By Mary Beth West, (@marybethwest) MPRCA, Co-Chair, PRCA Ethics Council (#PRCAethics).

Of the required reading for public relations practitioners at every level of experience, the Washington, D.C.-based Ethics & Compliance Initiative’s (ECI) Global Business Ethics Survey report entitled, “Pressure in the Workplace: Possible Risk Factors and Those at Risk” deserves high-priority.

Why?

The benchmark survey – spanning 18 countries, with 180,000 employees surveyed – details how organizational change can unleash risk factors for unethical misconduct in organizations globally.

And as PR folks know, “misconduct” in our parlance is spelled C-R-I-S-I-S.

Of interest to global PRCA members: the ECI report provides statistical data as to the extent that “employees feel pressure to compromise their organization’s ethics standards, policies or the law,” by global continent, which highlights a degree of cultural nuance worldwide.

ECI has noted, “Results show that employees working in organizations with four to seven significant changes in 12 months were two times as likely to say they observed misconduct than employees working in an organization without any significant changes.”

The ECI survey isolates six types of misconduct and captures data points for each:

1.      Abusive behavior

2.      Conflicts of interest

3.      Corruption

4.      Discrimination

5.      Sexual Harassment

6.      Violations of health and/or safety regulations

ECI’s research shows that “weak leadership” is statistically documented to be tied to ethical compliance failures / misconduct.
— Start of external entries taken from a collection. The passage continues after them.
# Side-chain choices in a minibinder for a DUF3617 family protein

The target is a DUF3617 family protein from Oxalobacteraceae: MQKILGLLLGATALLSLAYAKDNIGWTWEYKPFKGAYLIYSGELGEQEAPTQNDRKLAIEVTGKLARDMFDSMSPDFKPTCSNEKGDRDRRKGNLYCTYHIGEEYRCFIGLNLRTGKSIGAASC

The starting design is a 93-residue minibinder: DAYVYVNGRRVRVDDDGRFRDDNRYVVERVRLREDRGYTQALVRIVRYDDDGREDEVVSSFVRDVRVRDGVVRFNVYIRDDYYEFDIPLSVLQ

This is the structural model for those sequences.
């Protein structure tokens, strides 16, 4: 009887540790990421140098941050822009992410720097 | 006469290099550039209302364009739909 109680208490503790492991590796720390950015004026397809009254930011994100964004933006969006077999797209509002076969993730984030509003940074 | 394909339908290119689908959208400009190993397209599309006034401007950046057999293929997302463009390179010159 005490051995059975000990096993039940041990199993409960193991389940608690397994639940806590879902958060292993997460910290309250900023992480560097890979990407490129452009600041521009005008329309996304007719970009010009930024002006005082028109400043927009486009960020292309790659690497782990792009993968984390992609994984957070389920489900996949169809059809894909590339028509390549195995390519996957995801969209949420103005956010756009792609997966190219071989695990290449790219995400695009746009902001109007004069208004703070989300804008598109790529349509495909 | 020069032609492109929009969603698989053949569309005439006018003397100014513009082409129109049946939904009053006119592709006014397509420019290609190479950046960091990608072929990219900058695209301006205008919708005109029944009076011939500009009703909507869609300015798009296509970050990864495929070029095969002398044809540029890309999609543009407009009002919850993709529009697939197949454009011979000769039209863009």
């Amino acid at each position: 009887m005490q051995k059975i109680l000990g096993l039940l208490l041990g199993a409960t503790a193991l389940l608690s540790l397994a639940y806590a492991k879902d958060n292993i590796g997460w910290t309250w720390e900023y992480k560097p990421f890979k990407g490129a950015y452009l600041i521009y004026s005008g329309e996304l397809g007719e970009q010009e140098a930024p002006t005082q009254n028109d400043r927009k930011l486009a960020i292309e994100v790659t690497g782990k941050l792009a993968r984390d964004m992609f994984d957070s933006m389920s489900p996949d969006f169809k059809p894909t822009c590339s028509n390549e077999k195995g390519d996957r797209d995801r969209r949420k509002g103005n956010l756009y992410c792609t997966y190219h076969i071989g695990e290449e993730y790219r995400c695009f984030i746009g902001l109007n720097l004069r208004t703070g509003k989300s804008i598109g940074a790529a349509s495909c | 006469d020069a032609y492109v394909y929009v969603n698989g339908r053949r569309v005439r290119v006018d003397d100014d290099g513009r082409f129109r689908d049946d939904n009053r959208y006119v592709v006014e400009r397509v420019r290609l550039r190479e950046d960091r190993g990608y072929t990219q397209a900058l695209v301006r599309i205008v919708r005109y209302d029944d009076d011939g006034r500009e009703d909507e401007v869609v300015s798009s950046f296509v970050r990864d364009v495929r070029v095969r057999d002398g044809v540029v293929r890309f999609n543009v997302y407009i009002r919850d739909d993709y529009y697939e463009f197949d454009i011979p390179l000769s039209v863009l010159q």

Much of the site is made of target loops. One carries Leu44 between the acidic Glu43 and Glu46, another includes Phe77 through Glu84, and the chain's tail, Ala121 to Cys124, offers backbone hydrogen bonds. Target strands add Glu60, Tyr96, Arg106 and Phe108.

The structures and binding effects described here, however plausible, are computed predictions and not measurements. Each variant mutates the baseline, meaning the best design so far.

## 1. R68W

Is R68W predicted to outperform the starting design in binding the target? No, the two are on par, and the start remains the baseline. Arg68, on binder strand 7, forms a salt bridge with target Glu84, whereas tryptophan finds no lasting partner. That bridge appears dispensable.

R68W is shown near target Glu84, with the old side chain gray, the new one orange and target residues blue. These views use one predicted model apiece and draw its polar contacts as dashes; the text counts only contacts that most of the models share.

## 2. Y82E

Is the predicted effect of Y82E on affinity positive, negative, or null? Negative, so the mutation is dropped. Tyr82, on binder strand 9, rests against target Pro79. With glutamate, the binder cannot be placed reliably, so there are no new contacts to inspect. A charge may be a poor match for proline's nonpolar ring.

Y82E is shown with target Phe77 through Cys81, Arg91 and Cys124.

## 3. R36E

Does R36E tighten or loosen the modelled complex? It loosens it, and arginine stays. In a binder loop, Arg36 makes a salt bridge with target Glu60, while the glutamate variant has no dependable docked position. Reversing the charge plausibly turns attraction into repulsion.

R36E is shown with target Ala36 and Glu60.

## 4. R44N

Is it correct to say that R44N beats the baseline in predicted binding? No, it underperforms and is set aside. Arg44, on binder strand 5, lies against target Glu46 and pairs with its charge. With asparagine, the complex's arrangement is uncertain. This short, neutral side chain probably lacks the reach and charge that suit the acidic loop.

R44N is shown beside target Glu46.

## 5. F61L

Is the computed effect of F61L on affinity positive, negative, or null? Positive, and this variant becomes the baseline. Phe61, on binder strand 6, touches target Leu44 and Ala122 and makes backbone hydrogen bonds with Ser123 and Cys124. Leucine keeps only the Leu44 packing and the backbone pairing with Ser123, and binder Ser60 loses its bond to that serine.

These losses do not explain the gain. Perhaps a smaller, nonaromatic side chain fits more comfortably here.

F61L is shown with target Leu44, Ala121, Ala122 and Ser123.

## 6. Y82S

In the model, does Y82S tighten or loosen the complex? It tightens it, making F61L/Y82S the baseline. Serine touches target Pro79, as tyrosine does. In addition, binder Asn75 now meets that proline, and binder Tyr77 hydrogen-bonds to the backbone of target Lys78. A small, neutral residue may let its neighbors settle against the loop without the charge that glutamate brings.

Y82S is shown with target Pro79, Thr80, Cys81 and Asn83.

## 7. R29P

Consequently, for public relations practitioners, the criticality of our role in promoting a strong leadership culture cannot be understated.
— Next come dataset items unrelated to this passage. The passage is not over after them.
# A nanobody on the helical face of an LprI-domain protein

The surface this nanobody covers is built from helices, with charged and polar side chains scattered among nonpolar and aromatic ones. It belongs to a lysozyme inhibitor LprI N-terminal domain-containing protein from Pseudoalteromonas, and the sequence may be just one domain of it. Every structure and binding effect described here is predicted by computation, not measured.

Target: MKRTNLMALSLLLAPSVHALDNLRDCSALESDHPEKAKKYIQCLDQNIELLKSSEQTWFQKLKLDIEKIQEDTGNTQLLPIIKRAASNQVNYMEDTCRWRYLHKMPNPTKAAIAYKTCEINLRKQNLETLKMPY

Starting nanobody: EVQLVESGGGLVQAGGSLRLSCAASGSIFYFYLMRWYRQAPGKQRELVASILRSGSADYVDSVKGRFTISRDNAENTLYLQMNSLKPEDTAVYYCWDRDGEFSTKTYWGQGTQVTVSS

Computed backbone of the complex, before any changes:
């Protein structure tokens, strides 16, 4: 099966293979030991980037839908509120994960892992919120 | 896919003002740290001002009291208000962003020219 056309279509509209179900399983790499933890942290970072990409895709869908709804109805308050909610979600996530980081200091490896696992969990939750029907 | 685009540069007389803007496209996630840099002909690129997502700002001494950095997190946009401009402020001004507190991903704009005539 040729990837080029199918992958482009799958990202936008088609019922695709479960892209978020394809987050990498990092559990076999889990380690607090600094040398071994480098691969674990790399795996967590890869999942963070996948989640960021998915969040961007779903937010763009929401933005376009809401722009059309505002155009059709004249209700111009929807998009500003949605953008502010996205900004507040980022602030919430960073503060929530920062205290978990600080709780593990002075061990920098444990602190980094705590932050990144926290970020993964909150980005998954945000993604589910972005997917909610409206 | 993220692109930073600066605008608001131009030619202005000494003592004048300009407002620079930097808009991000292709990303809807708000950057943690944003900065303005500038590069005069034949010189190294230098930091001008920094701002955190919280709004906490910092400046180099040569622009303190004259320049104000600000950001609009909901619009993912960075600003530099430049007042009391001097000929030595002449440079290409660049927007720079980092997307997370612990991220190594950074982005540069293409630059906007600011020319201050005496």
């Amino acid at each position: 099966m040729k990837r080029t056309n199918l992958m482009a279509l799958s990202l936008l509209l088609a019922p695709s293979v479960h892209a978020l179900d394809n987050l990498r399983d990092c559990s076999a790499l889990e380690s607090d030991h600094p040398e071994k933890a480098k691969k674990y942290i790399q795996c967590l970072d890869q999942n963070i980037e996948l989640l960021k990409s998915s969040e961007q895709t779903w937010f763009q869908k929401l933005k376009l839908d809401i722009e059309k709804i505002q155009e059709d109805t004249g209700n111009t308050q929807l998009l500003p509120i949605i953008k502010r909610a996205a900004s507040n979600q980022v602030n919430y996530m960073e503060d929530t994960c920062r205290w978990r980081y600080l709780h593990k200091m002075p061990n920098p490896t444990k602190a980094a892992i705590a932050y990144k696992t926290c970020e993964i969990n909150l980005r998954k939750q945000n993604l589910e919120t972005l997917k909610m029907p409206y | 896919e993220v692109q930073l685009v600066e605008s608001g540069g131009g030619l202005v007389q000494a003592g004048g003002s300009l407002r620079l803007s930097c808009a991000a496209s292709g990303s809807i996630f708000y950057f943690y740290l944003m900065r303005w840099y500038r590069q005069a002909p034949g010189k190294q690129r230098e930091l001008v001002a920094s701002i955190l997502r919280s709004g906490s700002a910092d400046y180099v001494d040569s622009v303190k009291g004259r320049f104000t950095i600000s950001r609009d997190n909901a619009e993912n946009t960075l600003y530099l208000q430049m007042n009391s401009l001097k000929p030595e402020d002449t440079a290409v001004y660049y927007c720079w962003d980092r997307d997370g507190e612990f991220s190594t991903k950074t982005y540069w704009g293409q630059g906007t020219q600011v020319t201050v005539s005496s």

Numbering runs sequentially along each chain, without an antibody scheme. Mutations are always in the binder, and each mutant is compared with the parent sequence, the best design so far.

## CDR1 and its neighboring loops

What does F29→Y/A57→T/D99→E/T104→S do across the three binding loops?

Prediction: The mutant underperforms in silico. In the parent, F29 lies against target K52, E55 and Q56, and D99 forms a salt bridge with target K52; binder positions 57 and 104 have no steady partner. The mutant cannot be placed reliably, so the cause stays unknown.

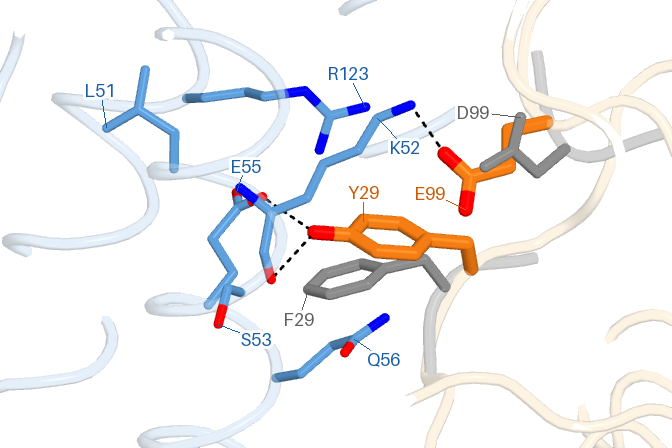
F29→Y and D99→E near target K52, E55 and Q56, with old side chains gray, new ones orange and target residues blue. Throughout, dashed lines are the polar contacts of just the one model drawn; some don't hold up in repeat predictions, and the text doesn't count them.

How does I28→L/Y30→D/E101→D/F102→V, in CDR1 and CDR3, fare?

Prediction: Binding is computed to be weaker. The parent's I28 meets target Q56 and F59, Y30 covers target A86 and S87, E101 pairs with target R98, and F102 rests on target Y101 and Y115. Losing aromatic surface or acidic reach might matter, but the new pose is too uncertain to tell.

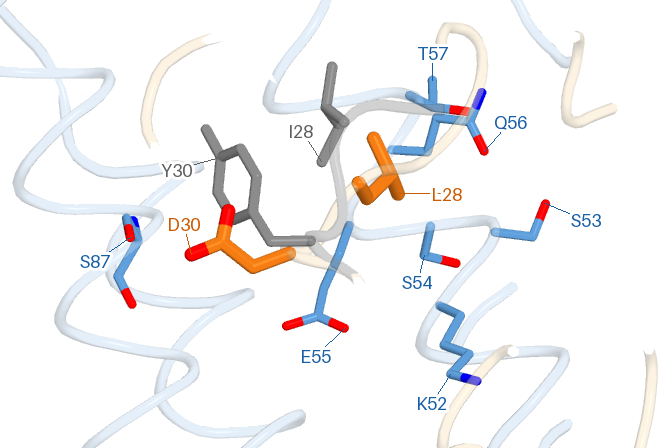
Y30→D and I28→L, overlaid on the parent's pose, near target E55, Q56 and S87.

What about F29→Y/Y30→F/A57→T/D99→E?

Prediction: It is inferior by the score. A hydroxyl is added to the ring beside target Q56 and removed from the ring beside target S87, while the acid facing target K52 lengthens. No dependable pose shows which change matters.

PR practitioners must inherently stand as strong leaders themselves, with true peer-level share-of-voice and influence at every decision-making table to help cultivate not only strong leadership choices as they relate to positive public relations impacts but also positive leadership cultures that foster internal integrity, disclosure, transparency and compliance.

Relative to COVID-19’s onslaught of change-on-acid that global management and employee teams have had to absorb without warning this year, ECI further states:

“It is important to note that while questions on the effect of the COVID-19 pandemic were not included in the 2019 GBES, COVID-19 may be having similar repercussions in 2020. Organizations have had to react quickly and undergo many organizational changes, such as moving employees to remote work, increasing flexible work schedules, implementing cost-cutting measures and executing travel bans.

“The COVID-19 pandemic has led to extraordinary challenges in workplaces across the globe. The impact of the pandemic on employee pressure to compromise their organization’s ethics standards remains to be seen. The effects of the COVID-19 pandemic will be assessed as part of ECI’s upcoming 2020 GBES data collection effort. In the meantime, we can reasonably surmise that the organizational changes resulting from COVID-19 might lead to increased pressure on employees to compromise their organization’s ethics standards…”

Clearly, in “PR World,” ECI’s warning portends of a potential cascading ethical crisis tsunami that may hit throughout the next few years.

After all, ethics breaches pose the worst forms of trust-destructive crisis potential for our clients / employers and the brands they represent.

Public relations agency leaders and consultants should view this scenario as one of a most-urgent ethical calling for their own practices. We should get ahead of this issue and start advising our clients NOW about risk potential that’s likely at hand, quite possibly with change-related ethical misconduct scenarios having occurred already – or, with the stage set ready to occur – right under management teams’ noses, if the ECI statistics are any indication.

Proactive assessments and diagnostic tools to monitor shifts in employee or management-level behaviors, internal whistleblower reporting, compliance / quality failures, operational and financial disruptions, and the like, can serve as red-flags of pending PR disasters and other forms of conflict that may pose reputational risks weeks, months or more than a year from now.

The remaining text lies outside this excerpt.